The agenda (to be pursued in the future) includes potential regulatory proposals related to the issuance and sale of virtual currency assets, which are aimed at clarifying the regulatory framework of virtual currency assets and providing greater certainty to the market, SEC Chairman Paul Atkins said in a statement. "The key challenge during his term is to establish clear rules on the issuance, storage, and transaction of virtual currency assets, while cracking down on bad actors committing illegal activities."
"This regulatory agenda shows that a new day has opened for the SEC," he said. "The issues included in the agenda reflect the committee's renewed focus on supporting innovation, capital formation, market efficiency, and investor protection."
In July, Chairman Atkins said, "Most cryptocurrency assets are not securities," which was one of the big controversies raised in the market, and said, "We will not completely overturn the policy of the former Joe Biden administration and suppress it with unnecessary regulations." He said he would realize the "golden age of digital assets" in the U.S., which President Trump has emphasized, and predicted, "We will bring virtual asset companies that have left overseas to the U.S. due to pressure from previous government regulations."

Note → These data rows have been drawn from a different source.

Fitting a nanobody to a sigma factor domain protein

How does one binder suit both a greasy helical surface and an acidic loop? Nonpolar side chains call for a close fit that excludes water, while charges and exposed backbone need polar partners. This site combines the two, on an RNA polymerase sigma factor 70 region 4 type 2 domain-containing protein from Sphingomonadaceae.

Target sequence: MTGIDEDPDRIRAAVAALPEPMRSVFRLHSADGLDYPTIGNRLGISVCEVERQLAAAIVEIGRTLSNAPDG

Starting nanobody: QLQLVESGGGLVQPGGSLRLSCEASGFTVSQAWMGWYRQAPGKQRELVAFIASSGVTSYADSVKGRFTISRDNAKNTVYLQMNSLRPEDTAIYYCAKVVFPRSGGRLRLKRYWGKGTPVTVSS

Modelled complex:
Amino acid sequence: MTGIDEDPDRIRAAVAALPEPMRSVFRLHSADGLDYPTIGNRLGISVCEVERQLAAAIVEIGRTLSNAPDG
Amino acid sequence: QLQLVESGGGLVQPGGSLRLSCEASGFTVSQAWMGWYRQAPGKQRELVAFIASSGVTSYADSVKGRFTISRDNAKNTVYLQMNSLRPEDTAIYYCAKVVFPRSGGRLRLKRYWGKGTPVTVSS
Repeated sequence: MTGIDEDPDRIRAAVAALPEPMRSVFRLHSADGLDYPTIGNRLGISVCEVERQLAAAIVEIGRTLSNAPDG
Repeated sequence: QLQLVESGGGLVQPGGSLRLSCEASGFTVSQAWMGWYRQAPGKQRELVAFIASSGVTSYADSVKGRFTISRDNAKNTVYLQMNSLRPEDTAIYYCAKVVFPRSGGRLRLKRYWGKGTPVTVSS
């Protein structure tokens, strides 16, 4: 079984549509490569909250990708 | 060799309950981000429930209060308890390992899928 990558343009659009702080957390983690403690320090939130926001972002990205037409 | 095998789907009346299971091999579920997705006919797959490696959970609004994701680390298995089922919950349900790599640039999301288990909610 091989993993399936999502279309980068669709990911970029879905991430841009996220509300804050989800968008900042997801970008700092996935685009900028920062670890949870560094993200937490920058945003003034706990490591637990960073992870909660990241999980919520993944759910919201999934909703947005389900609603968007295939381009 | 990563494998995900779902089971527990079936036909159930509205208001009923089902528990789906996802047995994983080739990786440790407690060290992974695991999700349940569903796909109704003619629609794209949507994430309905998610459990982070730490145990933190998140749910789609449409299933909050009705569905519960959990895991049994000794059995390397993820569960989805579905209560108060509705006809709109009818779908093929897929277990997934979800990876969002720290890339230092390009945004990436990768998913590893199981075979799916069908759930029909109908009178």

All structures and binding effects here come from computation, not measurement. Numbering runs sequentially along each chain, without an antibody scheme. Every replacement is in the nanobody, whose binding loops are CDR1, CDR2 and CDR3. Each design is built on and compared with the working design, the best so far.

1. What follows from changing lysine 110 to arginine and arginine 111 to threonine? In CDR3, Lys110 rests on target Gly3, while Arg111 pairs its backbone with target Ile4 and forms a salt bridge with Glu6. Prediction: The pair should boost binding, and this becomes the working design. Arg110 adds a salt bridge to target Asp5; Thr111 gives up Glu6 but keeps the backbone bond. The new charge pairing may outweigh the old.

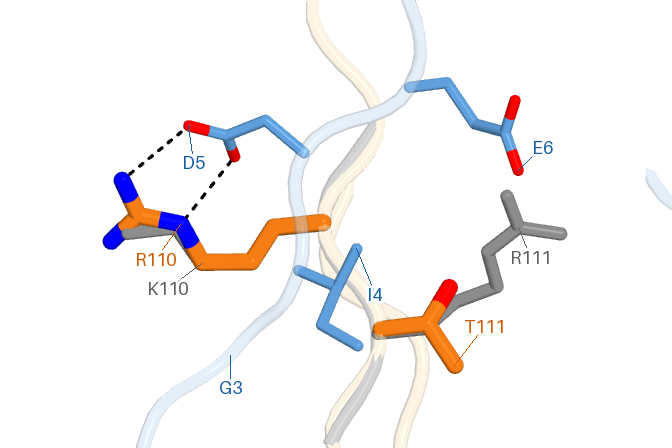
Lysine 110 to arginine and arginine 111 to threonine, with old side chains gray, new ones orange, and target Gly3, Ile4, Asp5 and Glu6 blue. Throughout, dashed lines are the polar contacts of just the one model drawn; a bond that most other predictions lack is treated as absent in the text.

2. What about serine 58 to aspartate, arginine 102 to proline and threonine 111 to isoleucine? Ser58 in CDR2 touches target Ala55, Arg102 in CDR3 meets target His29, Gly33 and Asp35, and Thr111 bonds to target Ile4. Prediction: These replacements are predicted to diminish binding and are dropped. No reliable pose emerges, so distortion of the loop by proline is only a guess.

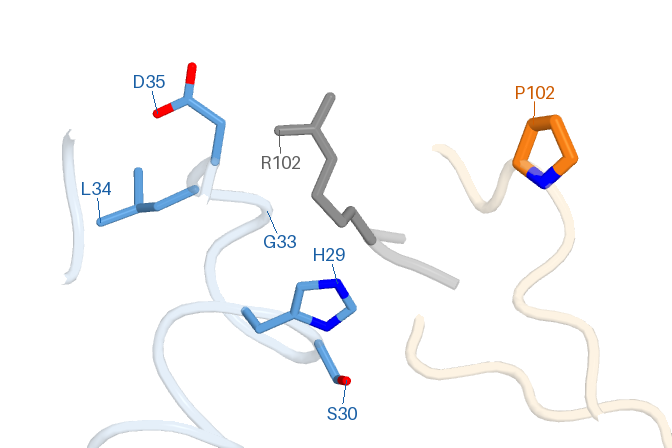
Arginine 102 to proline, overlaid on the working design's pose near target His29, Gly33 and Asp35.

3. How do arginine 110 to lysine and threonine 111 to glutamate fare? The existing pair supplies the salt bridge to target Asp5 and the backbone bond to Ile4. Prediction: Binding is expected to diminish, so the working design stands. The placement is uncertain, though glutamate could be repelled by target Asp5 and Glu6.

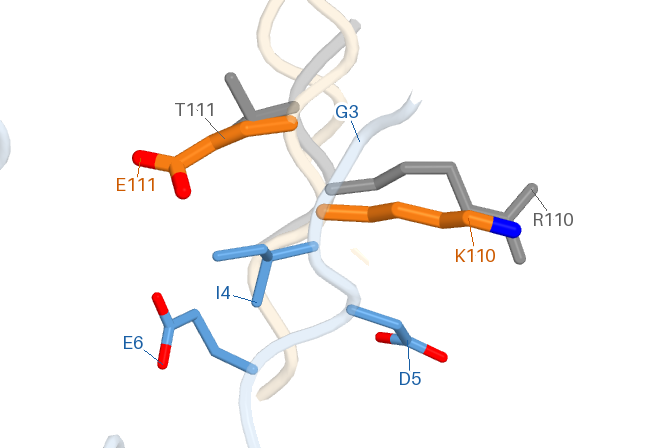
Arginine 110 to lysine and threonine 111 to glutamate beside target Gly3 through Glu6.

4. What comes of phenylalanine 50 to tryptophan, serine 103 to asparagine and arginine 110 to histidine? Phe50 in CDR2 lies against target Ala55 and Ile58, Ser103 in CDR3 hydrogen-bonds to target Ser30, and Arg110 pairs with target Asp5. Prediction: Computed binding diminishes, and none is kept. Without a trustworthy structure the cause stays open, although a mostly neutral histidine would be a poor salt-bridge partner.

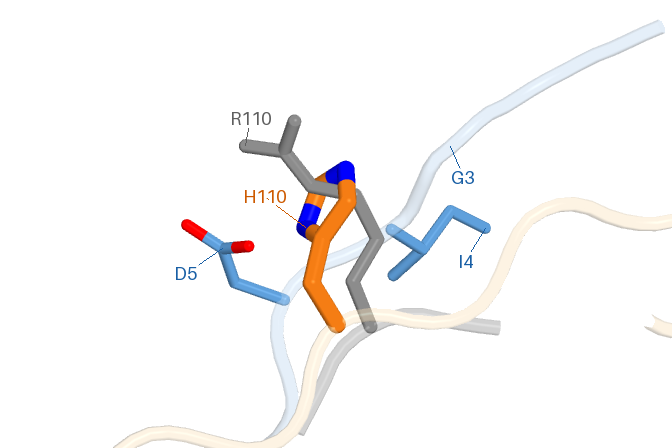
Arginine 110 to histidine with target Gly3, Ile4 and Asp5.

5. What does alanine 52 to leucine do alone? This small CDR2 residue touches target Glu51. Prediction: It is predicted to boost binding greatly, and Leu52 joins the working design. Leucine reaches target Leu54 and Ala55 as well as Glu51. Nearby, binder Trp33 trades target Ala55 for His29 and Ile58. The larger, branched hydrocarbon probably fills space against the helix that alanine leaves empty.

The market believes that if the SEC's plan to reform its virtual currency policy is actually carried out, it will bring about a clear change in the overall investment environment. In particular, it is predicted that market participants' expectations will increase as virtual currency investment sentiment, which has been dampened by uncertainties and regulatory risks, has become more favorable. In addition, as the industry's long-requested connection with traditional finance and the inclusion of institutional areas are likely to accelerate, it is expected that customized rules will be prepared.
Reporter Lee Seung-hyung, trust@asiae.co.kr
They’ve taken a deregulatory approach, similar to how unnecessary regulations are lifted for startups.
It seems appropriate to view this not only as a measure for Bitcoin, but as a broader easing strategy for the overall market.
The outlook for the second half of the year and early next year is quite promising.